Something loosened in Willow’s chest as she read, not breaking, but shifting in a way that left her unsteady. She had not known she was being watched that closely, not in moments when she was exhausted or uncertain or quietly afraid of making the wrong choice, and the realization unsettled her not because it felt invasive, but because it felt accurate. Someone had seen her without interrupting her, without demanding acknowledgment, without trying to claim the devotion he was documenting.
Zane stood close enough to read over her shoulder, his presence steady and unobtrusive, and he understood the weight of what he was witnessing. This was not nostalgia. It was record. Proof assembled with care and restraint and offered without condition.

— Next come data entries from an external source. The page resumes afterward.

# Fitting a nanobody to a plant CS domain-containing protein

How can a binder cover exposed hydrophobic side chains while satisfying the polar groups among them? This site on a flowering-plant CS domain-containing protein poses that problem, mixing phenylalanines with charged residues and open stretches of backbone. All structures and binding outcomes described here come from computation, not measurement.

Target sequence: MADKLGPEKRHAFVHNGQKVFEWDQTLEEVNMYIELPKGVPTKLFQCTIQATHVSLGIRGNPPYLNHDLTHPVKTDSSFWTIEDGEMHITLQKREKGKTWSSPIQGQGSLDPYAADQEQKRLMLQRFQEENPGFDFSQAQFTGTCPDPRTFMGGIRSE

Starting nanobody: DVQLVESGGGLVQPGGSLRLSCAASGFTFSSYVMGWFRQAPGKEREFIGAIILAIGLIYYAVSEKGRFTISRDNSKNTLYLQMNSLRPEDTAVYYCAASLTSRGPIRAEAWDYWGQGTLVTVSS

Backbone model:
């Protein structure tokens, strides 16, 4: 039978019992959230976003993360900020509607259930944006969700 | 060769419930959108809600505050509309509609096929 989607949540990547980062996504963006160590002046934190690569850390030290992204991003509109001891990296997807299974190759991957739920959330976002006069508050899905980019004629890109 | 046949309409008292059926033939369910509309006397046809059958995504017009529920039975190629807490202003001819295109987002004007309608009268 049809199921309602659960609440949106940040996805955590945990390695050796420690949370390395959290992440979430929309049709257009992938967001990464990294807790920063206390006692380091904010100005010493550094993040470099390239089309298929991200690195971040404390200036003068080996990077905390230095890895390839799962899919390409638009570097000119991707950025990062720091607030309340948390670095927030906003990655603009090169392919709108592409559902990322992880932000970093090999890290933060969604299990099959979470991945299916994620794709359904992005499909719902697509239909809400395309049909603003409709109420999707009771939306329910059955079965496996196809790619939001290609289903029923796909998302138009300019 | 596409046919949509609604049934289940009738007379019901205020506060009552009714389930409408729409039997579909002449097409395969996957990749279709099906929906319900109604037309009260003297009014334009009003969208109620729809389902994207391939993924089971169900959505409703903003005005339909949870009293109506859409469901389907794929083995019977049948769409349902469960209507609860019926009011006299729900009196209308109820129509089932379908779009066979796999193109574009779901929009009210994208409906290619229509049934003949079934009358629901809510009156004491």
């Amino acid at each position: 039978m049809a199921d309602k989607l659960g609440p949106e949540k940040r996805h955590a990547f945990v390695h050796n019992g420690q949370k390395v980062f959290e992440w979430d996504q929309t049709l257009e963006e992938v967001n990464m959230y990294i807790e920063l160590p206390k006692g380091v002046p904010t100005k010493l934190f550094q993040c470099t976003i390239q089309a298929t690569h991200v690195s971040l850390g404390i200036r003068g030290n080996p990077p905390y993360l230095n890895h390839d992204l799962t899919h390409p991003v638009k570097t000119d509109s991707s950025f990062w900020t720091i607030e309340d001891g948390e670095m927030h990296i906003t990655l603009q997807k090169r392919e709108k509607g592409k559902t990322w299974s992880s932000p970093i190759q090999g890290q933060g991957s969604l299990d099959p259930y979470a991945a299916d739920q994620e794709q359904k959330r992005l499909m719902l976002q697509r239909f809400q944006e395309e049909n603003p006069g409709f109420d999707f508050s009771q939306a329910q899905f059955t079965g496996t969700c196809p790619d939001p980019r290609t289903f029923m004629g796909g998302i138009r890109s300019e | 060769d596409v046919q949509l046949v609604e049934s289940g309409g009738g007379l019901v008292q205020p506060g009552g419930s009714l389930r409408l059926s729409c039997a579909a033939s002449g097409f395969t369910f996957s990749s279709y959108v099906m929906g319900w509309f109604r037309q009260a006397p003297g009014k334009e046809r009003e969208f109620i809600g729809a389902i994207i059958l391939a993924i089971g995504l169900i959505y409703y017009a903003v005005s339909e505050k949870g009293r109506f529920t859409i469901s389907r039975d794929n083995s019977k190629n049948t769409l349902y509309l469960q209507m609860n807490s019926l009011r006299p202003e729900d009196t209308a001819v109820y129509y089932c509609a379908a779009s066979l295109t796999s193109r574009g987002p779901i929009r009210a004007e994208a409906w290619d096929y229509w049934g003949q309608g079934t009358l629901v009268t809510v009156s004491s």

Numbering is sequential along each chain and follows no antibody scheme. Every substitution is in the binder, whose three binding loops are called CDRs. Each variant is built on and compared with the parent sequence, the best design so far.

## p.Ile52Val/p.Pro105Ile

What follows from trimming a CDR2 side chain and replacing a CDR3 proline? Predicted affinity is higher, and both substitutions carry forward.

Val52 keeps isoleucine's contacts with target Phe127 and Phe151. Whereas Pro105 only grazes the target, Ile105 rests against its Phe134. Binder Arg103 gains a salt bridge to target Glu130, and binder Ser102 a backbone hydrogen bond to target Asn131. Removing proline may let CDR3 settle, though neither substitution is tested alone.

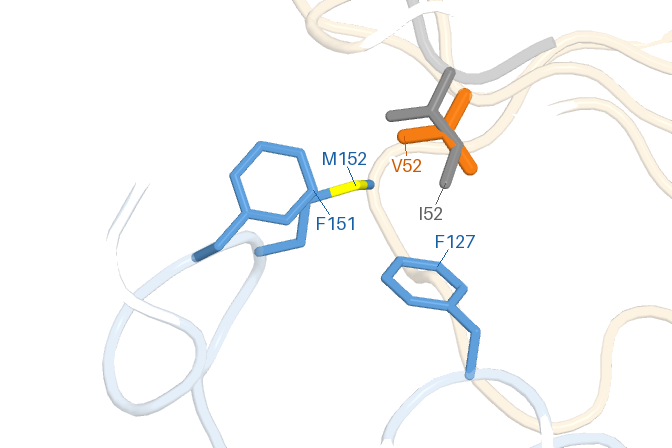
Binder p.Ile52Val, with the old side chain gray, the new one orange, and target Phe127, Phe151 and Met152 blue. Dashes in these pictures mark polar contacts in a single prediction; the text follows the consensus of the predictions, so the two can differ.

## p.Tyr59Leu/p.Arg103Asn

Victor did not come and he did not call. He did not ask to see Zana or to be acknowledged for what he had sent. He understood that his presence would fracture the intent of the gesture, and so he stayed away, allowing the gifts to stand without him.
Later, Zane moved the boxes carefully, setting them aside without ceremony, not rejecting them but refusing to allow them to dominate the space. The music box remained closed on the sideboard, and the storybook was placed where it would not be overlooked but also not displayed.
Willow watched him from the kitchen, the quiet normalcy of his movements grounding her. When she thanked him for not turning the moment into something it did not need to be, he answered evenly that she had already made her choice, and she rested briefly against him, acknowledging that Victor would never fully understand what he had done.
Zane replied that understanding was not required, only restraint, and the house absorbed the moment easily, holding what mattered and letting the rest fall away. The gifts had arrived late, as had the intention behind them, and neither would be allowed to rewrite what already existed.